Purtroppo il giovane non si tenne il fatto per sé, e dopo poco tempo la notizia
arrivò all’inquisitore Paolo Ghirlando che imprigionò Lucrezia.
La potenza delle streghe, dice Zunica, è pari quasi a quella del demonio. Esse
succhiano il sangue dei bambini, prendono figure di gattini o di uccelli e
volano per aria con le sembianze di asini rendendo farneticanti gli uomini e
poi affascinano, ovvero colpiscono con i soli sguardi. Infatti avvenne nella
città di Spira che un mercante in viaggio nella Svevia, usci dopo pranzo dal
castello dove dimorava per passeggiare nella campagna. Era accompagnato da due
servi, i quali alla vista di una vecchia che stavano per incrociare, lo
esortarono a farsi il segno della croce perché essa era una malefica. Lui non
ci credete, ma la vecchia lo guardò storto e subito sentì una tale dolore al
piede che dovette rientrare servendosi di un cavallo. Fu chiamato un vecchio
contadino a distruggere il malefizio, il quale lo curò in nome di Dio,
prendendo del piombo liquefatto in un vaso di ferro, lo gettò in una scodella
d’acqua collocata sopra il piede malato. In quell’acqua il piombo formò le
immagini di ossa, di nervi e di pelle. Era la prova del maleficio e promise il
vecchio di guarire il mercante in tre giorni; al che il mercante gli chiese
come facesse a indovinare col piombo la sua infermità. Il vecchio rispose
- Voi sapete, che sette sono i metalli sopra i quali dominano i sette pianeti,
e poiché Saturno domina sopra il piombo, quindi la sua proprietà è tale, che se
sarà liquefatto sopra il maleficiato, dimostrerà col suo influsso il suo
maleficio.
Dopo tre giorni il vecchio restituì la salute al mercante. Zunica paragona lo
sguardo malefico delle streghe – di cui i fanciulli sono più facili prede – a
quello del Basilisco che col veleno dei suoi occhi pietrifica all’istante, sia
gli uccelli in volo, sia gli uomini che uccide con l’aria infetta dai suoi
occhi; l’unica maniera per uccidere il Basilisco è con uno specchio in cui
l’aria infesta al riverbero del vetro ritorna a lui e l’uccide a sua volta. E
qui termina lo scritto sul Noce di Benevento dell’abate Zuniga.
Stigma
diaboli,
peinture anticléricale de Clovis Trouille.

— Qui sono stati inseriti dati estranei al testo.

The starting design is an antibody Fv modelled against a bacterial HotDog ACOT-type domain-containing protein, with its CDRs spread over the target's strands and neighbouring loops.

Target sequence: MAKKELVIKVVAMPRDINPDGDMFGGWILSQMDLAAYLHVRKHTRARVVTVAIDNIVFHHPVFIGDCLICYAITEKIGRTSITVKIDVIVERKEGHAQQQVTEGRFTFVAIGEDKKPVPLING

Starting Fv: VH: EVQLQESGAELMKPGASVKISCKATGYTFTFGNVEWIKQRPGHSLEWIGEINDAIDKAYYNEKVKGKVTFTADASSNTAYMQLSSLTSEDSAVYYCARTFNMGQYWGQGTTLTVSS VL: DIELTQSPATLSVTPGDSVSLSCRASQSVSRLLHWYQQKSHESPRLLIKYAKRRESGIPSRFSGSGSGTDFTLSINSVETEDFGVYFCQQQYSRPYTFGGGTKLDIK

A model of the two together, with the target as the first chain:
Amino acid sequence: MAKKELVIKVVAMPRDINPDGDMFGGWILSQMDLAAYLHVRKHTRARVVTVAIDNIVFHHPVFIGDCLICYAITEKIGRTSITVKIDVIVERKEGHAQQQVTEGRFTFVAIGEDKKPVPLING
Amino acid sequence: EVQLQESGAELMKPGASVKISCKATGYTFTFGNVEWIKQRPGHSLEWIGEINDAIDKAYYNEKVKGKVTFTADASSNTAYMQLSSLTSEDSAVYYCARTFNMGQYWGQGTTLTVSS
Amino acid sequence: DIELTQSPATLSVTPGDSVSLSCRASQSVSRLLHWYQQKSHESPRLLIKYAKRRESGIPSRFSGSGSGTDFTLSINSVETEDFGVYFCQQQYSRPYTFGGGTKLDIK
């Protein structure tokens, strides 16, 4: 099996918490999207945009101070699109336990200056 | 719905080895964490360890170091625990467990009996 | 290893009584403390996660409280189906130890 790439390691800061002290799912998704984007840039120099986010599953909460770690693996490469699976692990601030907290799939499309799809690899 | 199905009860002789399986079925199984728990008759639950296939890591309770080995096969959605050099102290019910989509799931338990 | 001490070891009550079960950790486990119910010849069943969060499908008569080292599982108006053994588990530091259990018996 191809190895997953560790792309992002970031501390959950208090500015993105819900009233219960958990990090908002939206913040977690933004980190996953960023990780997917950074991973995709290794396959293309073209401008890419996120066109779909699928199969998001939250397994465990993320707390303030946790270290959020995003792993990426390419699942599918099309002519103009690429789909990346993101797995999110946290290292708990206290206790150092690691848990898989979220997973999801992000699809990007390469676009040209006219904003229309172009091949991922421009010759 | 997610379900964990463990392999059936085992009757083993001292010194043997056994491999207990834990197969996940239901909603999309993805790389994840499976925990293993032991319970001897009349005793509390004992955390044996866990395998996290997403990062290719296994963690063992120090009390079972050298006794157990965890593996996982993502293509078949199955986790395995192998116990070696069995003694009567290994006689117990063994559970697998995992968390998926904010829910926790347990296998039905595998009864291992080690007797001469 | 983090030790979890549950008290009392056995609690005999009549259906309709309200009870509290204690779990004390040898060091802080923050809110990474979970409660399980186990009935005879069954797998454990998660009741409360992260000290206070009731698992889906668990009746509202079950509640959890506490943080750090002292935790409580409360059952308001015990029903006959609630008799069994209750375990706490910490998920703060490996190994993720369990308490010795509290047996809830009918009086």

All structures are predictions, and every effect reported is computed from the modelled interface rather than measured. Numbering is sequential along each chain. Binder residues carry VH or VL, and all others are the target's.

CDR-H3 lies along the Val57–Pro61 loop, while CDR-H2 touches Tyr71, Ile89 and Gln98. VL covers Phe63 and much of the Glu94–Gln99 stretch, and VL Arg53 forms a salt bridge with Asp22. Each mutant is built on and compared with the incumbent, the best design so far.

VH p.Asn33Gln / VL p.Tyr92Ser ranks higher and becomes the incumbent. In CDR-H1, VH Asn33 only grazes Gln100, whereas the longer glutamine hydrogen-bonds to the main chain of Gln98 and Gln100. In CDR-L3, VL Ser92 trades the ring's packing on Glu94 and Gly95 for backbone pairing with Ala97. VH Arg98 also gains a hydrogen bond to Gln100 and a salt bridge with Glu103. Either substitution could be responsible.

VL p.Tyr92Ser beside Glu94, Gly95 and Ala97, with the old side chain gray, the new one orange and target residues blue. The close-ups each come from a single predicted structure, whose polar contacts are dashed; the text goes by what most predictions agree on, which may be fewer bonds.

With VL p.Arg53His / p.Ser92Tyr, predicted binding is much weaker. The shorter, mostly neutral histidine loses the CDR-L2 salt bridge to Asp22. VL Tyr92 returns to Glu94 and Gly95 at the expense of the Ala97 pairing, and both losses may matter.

Queste erano le credenze che sarebbero state soffocate solo col secolo dei lumi
e che tanta carne umana portò al rogo. L’abbate Filippo Bianco nel suo libro LESSICOMANZIA ovvero
Dizionario Divinatorio-Magico-Profetico stampato a Napoli nel
1831 rispose così a Zunica
«L'autore molte altre cose rapporta intorno alla Noce di
Benevento, per le quali tanto risi che non distesi alcuno articolo pel corso
intero di una mattinata. (V. pag. 485)». Citato in: http://www.pontelandolfonews.com/index.php?id=3082
Luis Ricardo Falero (1878)
Non di meno mi sembra inevitabile pensare che questi racconti fossero
usati per eccitare la fantasia così come venivano usate oggi le riviste per
adulti e i fumetti come Jacula.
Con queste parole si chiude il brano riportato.